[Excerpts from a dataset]
● ● ● ● ● ● ●

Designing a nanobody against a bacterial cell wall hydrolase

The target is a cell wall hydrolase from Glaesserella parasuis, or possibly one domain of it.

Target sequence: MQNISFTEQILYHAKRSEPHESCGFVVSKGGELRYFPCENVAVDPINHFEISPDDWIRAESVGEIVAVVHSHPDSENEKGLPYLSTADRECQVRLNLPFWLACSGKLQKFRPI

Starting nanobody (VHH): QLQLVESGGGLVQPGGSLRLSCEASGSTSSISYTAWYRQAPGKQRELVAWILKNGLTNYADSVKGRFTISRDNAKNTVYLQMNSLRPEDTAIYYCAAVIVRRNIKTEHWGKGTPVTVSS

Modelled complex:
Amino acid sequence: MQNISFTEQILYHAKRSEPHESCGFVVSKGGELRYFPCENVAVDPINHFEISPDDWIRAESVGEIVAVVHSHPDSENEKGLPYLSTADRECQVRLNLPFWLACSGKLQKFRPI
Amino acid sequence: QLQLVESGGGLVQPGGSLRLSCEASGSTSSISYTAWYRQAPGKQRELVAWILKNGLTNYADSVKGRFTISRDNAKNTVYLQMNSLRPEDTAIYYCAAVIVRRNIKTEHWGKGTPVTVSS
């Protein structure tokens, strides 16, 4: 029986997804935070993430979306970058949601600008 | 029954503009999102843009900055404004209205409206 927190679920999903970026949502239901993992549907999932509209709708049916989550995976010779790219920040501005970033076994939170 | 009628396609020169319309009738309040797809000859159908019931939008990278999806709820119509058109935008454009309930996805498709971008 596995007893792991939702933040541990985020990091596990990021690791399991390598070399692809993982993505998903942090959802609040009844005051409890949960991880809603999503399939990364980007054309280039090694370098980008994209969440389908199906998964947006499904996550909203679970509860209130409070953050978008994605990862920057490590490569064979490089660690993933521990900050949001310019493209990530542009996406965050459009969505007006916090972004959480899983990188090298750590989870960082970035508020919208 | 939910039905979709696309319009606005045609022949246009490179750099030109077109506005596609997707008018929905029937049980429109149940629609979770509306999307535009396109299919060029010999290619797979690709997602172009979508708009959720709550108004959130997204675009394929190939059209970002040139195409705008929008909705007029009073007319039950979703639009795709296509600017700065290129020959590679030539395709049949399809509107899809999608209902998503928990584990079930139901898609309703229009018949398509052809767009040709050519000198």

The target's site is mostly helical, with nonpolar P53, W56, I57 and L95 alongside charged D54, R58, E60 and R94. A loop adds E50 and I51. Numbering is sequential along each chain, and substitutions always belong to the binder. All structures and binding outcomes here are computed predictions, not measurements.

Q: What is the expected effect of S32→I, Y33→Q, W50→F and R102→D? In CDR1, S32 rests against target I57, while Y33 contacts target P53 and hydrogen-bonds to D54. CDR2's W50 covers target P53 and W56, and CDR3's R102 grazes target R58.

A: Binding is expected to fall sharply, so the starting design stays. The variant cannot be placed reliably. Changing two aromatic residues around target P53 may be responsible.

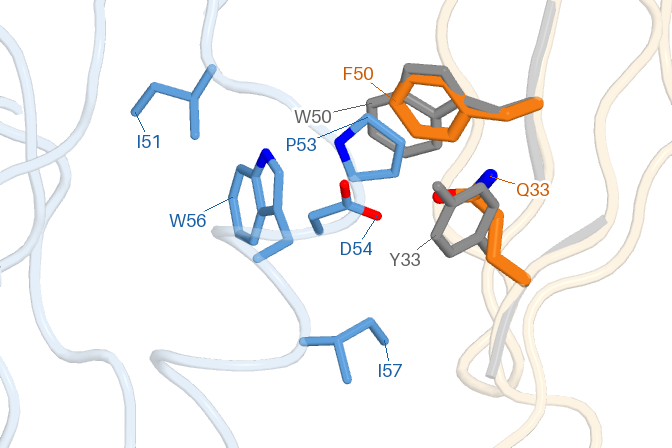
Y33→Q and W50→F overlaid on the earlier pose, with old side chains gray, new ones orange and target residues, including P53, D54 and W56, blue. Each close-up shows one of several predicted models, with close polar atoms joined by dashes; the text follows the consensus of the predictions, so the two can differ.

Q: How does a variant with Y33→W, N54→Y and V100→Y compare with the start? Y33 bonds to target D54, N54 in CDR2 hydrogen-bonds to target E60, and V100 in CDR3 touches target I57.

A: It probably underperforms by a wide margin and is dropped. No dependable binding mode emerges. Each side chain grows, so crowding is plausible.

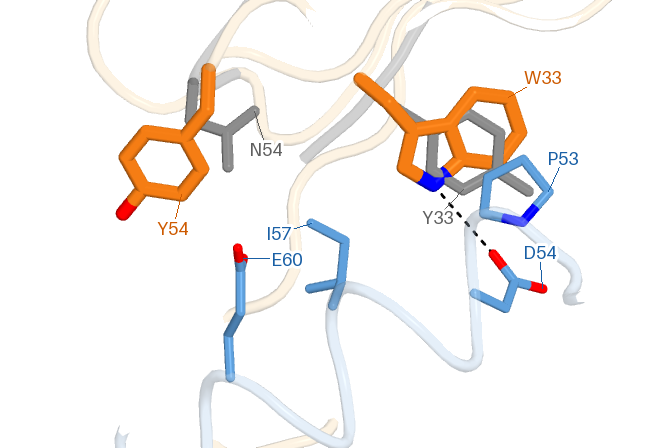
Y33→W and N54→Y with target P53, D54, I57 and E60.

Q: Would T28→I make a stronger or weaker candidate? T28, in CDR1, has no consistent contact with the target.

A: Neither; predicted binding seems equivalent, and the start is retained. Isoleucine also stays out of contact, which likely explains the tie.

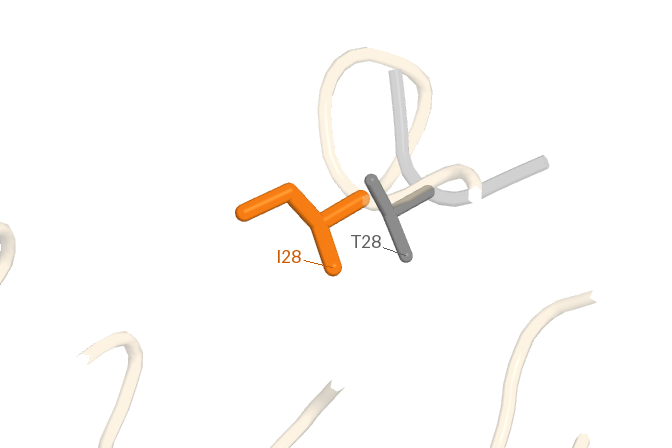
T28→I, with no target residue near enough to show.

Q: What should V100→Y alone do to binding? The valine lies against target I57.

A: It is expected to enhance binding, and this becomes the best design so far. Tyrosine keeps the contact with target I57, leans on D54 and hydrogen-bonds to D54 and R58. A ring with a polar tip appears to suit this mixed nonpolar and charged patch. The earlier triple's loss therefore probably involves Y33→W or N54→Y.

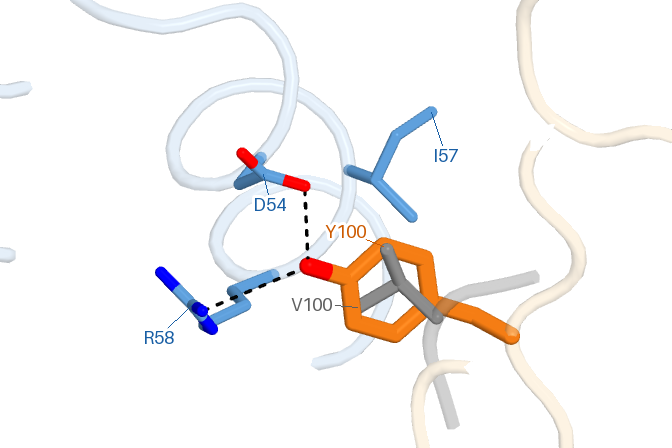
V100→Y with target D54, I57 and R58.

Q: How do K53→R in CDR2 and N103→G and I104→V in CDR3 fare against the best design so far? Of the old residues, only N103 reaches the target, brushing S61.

● ● ● ● ● ● ●

**WHAT IS NEEDED**
Scan the entries above, and wherever a line holds the string "acid", copy it.

**YOUR RESPONSE**
Amino acid sequence: MQNISFTEQILYHAKRSEPHESCGFVVSKGGELRYFPCENVAVDPINHFEISPDDWIRAESVGEIVAVVHSHPDSENEKGLPYLSTADRECQVRLNLPFWLACSGKLQKFRPI
Amino acid sequence: QLQLVESGGGLVQPGGSLRLSCEASGSTSSISYTAWYRQAPGKQRELVAWILKNGLTNYADSVKGRFTISRDNAKNTVYLQMNSLRPEDTAIYYCAAVIVRRNIKTEHWGKGTPVTVSS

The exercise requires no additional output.